Thoracic CT imaging is widely used as a diagnostic method in the diagnosis of COVID-19 pneumonia. Radiological differential diagnosis and isolation of other viral agents causing pneumonia in patients gained importance, especially during the pandemic period.

Aims

We aimed to investigate whether there is a difference between the CT imaging findings characteristically defined in COVID-19 pneumonia and the findings detected in pneumonia due to other viral agents, and which finding may be more effective in the diagnosis.

Study Design

The study included 249 adult patients with pneumonia found in thorax CT examination and positive COVID-19 RT-PCR test and 94 patients diagnosed with non-COVID pneumonia (viral PCR positive, no bacterial/fungal agents were detected in other cultures) from the last 5 years before the pandemic. It was retrospectively analyzed using the PACS System.
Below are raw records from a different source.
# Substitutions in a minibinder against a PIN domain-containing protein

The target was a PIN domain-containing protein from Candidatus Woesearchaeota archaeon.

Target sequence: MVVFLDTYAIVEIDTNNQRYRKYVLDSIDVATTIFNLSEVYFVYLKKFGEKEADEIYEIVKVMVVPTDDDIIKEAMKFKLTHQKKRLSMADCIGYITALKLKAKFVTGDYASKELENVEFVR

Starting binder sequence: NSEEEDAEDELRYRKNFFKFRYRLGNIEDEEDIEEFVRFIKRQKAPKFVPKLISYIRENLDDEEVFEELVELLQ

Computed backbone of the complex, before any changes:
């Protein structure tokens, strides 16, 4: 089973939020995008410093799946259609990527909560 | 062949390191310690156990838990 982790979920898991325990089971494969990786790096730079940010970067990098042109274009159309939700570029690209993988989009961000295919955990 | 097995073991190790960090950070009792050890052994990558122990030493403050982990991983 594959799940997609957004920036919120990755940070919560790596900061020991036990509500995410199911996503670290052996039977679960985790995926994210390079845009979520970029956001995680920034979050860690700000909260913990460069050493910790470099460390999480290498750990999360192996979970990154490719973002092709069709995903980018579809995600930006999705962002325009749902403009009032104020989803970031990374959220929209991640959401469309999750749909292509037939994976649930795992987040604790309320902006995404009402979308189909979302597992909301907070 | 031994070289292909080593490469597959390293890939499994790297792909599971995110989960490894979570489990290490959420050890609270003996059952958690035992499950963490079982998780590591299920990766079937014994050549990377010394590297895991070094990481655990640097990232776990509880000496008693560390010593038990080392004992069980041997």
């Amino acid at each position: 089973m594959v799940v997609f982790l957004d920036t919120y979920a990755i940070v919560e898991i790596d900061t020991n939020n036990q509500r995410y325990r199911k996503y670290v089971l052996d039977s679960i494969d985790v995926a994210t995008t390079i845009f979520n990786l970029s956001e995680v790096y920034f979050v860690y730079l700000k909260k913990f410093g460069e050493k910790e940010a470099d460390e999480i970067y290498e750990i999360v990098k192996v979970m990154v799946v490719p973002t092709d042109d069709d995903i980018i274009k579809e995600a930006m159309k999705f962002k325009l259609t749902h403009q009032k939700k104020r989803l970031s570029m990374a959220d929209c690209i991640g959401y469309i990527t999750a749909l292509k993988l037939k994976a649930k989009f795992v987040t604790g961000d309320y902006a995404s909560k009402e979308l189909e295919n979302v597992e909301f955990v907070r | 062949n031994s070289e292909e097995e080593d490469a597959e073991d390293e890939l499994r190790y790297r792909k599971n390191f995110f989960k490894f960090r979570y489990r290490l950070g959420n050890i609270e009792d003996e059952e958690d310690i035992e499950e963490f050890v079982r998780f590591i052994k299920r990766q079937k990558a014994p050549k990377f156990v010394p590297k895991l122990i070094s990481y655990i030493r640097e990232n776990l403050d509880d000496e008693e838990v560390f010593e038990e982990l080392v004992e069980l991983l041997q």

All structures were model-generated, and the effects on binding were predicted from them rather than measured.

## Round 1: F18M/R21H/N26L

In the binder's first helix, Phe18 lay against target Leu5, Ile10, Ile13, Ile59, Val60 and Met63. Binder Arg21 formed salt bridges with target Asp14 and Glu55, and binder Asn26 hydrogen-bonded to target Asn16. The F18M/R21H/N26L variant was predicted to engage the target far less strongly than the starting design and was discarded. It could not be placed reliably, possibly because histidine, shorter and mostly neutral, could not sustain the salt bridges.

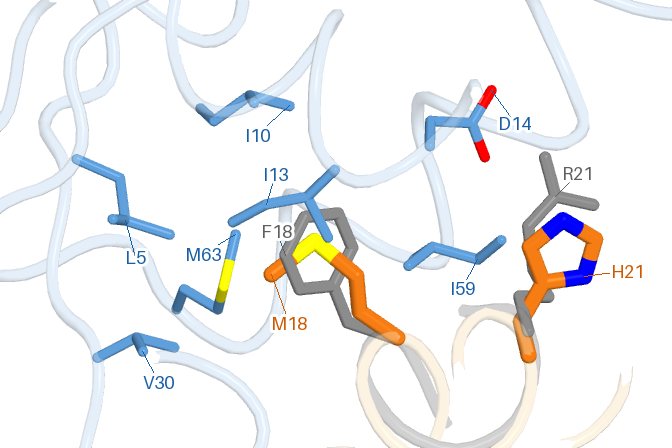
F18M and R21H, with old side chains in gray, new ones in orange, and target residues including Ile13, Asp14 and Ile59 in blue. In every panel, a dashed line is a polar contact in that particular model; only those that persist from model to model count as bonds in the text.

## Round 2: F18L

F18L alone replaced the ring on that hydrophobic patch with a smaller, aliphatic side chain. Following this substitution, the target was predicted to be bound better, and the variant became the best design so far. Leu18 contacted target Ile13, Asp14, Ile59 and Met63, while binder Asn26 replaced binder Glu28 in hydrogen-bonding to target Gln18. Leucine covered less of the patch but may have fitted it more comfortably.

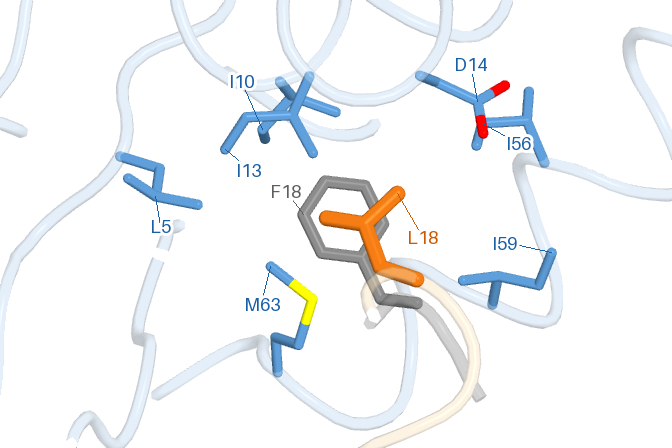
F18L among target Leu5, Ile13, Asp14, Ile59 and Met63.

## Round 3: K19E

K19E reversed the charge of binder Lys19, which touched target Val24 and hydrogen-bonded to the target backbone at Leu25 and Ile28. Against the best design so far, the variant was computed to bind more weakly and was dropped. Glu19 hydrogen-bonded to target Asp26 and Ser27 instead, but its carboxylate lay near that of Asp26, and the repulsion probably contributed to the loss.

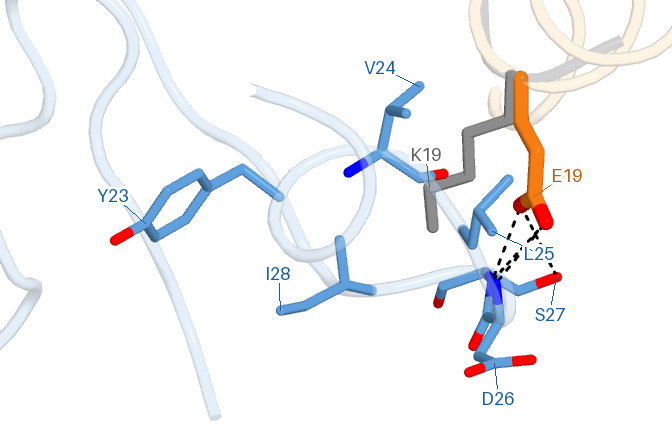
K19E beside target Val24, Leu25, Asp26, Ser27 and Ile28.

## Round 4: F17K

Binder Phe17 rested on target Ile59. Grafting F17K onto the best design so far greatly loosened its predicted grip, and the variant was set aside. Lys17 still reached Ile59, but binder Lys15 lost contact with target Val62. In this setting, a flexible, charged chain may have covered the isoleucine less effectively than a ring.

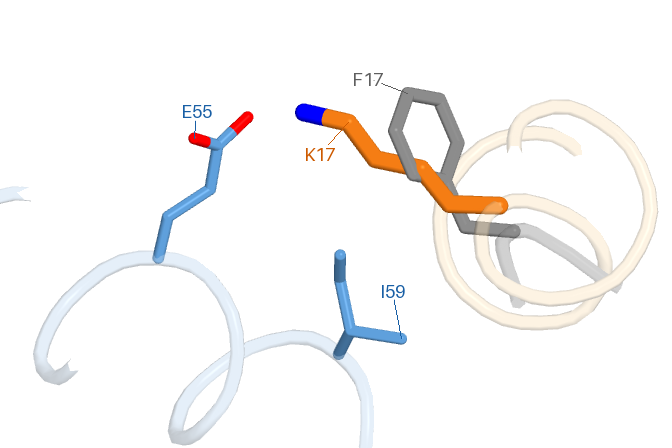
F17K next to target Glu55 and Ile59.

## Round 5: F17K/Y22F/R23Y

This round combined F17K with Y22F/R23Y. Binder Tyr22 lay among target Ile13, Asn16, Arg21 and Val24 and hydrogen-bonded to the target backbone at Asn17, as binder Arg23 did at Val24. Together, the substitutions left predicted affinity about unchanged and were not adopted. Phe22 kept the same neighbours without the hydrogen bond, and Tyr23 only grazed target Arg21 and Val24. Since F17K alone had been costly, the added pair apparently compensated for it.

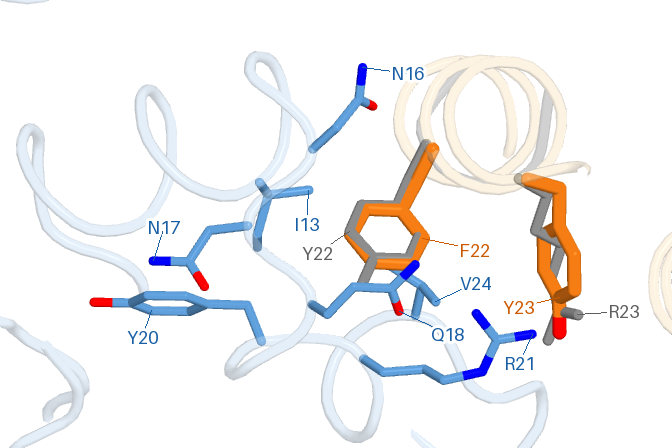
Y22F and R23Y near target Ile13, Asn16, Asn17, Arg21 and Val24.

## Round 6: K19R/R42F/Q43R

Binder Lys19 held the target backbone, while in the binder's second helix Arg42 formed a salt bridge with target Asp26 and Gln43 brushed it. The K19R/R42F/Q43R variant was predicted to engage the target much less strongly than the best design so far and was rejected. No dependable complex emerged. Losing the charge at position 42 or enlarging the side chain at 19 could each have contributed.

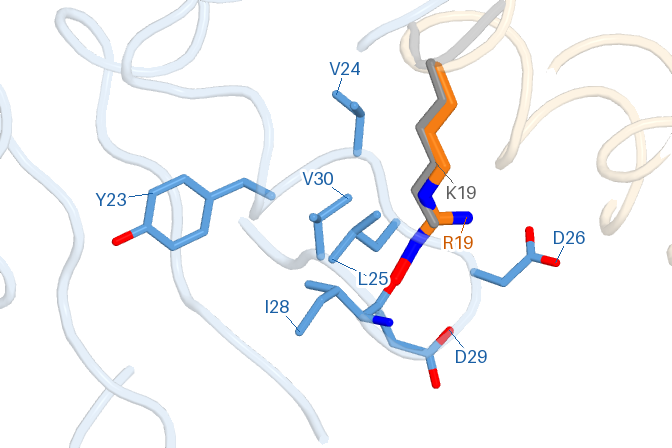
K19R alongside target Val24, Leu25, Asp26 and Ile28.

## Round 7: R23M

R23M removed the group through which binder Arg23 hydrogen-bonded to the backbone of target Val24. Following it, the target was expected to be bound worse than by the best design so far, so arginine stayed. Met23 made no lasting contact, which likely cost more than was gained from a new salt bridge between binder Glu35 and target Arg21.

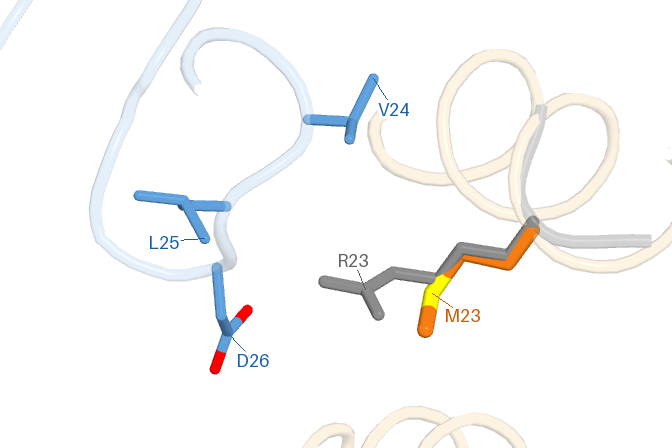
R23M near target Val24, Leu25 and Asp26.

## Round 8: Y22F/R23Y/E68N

CT findings were evaluated by two radiologists with 5 and 20 years of experience who did not know to which group the patient belonged, and it was decided by consensus.

Methods

Demographic data (age, gender, known chronic disease) and CT imaging findings (percentage of involvement, number of lesions, distribution preference, dominant pattern, ground-glass opacity distribution pattern, nodule, tree in bud sign, interstitial changes, crazy paving sign, reversed halo sign, vacuolar sign, halo sign, vascular enlargement, linear opacities, traction bronchiectasis, peribronchial wall thickness, air trapping, pleural retraction, pleural effusion, pericardial effusion, cavitation, mediastinal/hilar lymphadenopathy, dominant lesion size, consolidation, subpleural curvilinear opacities, air bronchogram, pleural thickening) of the patients were evaluated. CT findings were also evaluated with the RSNA consensus guideline and the CORADS scoring system. Data were divided into two main groups as non-COVID-19 and COVID-19 pneumonia and compared statistically with chi-square tests and multiple regression analysis of independent variables.

Results

Two main groups; RSNA and CORADS classification, percentage of involvement, number of lesions, distribution preference, dominant pattern, nodule, tree in bud, interstitial changes, crazy paving, reverse halo vascular enlargement, peribronchial wall thickness, air trapping, pleural retraction, pleural/pericardial effusion, cavitation and mediastinal/hilar lymphadenopathy were compared, significant differences were found between the groups (p < 0.01). Multiple linear regression analysis of independent variables found a significant effect of reverse halo sign (β = 0.097, p <0.05) and pleural effusion (β = 10.631, p <0.05) on COVID-19 pneumonia.

Conclusion

Presence of reverse halo and absence of pleural effusion was found to be efficient in the diagnosis of COVID-19 pneumonia.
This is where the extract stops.